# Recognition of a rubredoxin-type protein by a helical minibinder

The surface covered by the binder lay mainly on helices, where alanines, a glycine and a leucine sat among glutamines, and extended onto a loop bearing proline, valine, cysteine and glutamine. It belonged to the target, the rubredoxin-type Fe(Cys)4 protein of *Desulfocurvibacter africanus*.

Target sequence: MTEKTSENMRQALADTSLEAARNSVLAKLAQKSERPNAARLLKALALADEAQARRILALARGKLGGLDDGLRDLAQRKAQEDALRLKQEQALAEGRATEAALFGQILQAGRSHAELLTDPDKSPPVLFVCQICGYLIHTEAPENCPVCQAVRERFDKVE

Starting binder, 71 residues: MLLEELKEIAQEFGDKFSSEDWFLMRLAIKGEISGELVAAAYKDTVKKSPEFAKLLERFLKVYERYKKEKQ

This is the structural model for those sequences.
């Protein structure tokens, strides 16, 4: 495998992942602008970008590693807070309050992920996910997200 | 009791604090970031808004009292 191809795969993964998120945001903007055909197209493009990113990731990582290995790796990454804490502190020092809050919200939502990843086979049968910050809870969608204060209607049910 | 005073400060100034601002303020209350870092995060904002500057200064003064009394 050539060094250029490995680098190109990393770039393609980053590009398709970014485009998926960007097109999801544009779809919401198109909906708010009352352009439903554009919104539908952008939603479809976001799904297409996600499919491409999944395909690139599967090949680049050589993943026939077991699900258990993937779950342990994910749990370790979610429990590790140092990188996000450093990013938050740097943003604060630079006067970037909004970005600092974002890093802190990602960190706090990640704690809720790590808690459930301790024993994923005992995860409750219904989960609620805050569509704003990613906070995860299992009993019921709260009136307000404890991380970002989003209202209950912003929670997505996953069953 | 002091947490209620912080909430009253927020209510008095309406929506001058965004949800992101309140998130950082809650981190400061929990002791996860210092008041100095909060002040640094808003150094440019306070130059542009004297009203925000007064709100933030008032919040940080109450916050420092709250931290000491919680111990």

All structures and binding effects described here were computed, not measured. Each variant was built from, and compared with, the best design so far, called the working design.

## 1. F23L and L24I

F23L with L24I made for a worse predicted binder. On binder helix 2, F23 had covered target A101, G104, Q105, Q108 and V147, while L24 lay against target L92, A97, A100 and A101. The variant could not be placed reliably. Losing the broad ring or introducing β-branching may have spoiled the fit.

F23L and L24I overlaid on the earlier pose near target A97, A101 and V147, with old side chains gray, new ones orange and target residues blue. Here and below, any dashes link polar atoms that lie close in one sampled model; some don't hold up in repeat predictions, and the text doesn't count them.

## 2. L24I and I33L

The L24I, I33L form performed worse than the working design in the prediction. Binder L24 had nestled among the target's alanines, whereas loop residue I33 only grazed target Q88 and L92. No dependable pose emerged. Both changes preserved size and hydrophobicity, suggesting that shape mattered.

___

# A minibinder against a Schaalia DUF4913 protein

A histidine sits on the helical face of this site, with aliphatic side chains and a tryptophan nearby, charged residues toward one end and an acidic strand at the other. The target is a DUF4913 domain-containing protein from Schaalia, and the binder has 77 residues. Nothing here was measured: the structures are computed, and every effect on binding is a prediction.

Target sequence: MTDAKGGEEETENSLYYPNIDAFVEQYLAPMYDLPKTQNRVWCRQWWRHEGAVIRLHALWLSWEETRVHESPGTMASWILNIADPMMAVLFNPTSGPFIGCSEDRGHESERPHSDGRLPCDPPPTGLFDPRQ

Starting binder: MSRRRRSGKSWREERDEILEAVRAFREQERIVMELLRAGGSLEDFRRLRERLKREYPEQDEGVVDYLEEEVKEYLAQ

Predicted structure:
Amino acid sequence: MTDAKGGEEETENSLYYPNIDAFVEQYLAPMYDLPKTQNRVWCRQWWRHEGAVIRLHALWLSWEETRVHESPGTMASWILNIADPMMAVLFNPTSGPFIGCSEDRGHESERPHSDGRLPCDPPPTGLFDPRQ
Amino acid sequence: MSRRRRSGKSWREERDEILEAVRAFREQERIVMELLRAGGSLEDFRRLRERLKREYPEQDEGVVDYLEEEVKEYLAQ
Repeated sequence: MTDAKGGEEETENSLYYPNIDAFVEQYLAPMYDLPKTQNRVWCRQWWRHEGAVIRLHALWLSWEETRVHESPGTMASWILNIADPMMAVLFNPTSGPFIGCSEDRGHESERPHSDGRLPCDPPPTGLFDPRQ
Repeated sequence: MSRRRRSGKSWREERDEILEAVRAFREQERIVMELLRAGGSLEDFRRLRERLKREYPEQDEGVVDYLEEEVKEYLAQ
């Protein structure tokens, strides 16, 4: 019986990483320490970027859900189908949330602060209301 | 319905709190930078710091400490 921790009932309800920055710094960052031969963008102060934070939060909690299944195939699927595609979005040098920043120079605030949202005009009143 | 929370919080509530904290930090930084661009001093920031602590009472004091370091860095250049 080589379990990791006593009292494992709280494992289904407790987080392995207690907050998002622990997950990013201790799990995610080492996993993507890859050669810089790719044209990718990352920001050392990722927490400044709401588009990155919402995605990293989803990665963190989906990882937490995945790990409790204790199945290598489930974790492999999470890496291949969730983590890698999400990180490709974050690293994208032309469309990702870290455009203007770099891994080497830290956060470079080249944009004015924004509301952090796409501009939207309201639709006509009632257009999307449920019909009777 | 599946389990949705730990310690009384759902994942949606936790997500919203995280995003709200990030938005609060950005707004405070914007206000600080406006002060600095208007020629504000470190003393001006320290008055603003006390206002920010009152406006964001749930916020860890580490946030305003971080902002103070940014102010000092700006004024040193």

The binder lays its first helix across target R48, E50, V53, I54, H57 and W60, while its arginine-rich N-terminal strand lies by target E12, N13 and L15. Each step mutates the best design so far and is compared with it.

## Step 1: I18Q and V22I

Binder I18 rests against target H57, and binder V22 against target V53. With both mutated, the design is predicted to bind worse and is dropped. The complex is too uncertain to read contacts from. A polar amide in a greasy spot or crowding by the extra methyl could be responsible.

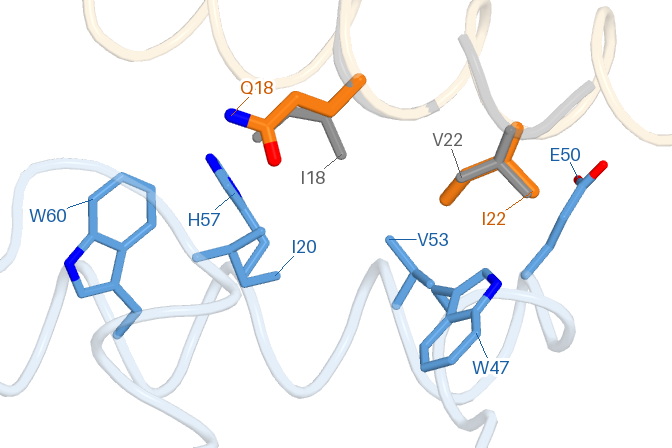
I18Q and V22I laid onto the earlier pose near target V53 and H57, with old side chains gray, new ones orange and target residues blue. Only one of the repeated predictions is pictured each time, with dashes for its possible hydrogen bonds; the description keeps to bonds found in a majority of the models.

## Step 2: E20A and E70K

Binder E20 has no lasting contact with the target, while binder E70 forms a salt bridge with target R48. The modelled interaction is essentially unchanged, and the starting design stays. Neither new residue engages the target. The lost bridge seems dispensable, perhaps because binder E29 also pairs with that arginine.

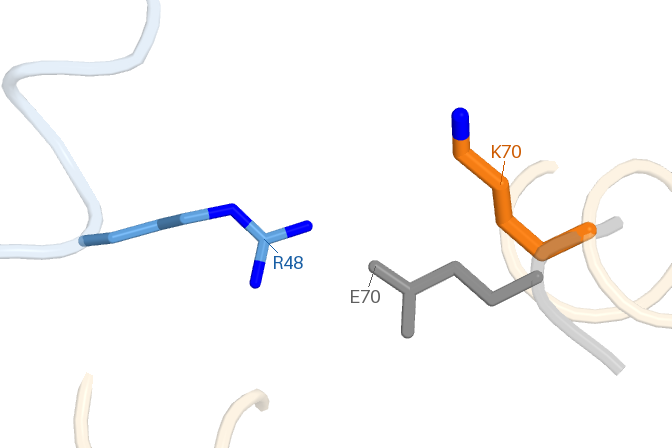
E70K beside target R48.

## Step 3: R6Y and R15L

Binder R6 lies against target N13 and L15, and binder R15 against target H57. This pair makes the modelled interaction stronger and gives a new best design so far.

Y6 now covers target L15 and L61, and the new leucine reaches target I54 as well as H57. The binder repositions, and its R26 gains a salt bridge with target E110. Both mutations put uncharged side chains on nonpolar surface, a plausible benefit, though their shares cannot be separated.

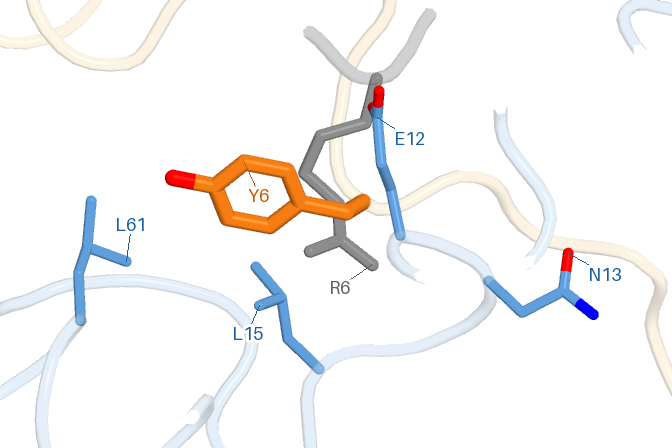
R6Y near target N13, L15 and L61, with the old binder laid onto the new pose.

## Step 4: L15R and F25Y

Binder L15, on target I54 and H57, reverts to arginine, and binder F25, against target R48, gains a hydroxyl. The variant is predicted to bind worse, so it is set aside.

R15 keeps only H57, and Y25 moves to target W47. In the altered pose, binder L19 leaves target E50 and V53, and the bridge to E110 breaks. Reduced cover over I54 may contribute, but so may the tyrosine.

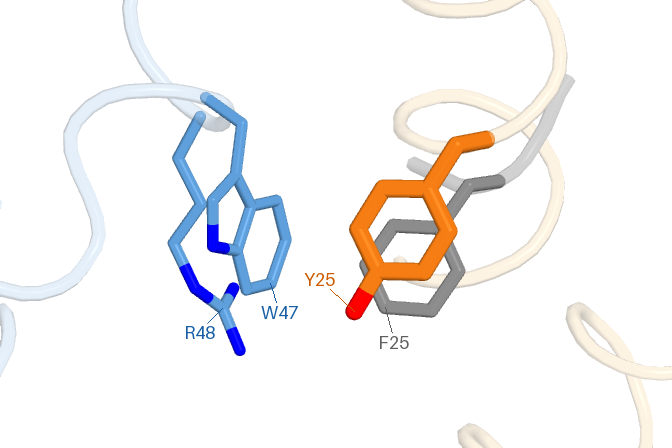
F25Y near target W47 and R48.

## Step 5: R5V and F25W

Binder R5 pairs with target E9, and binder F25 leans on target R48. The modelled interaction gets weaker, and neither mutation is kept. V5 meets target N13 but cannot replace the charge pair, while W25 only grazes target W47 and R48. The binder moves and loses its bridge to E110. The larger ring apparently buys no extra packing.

___

=== Your instructions ===
Count of lines with the string "compared" in the material above: give that number only.

=== Exercise response ===
2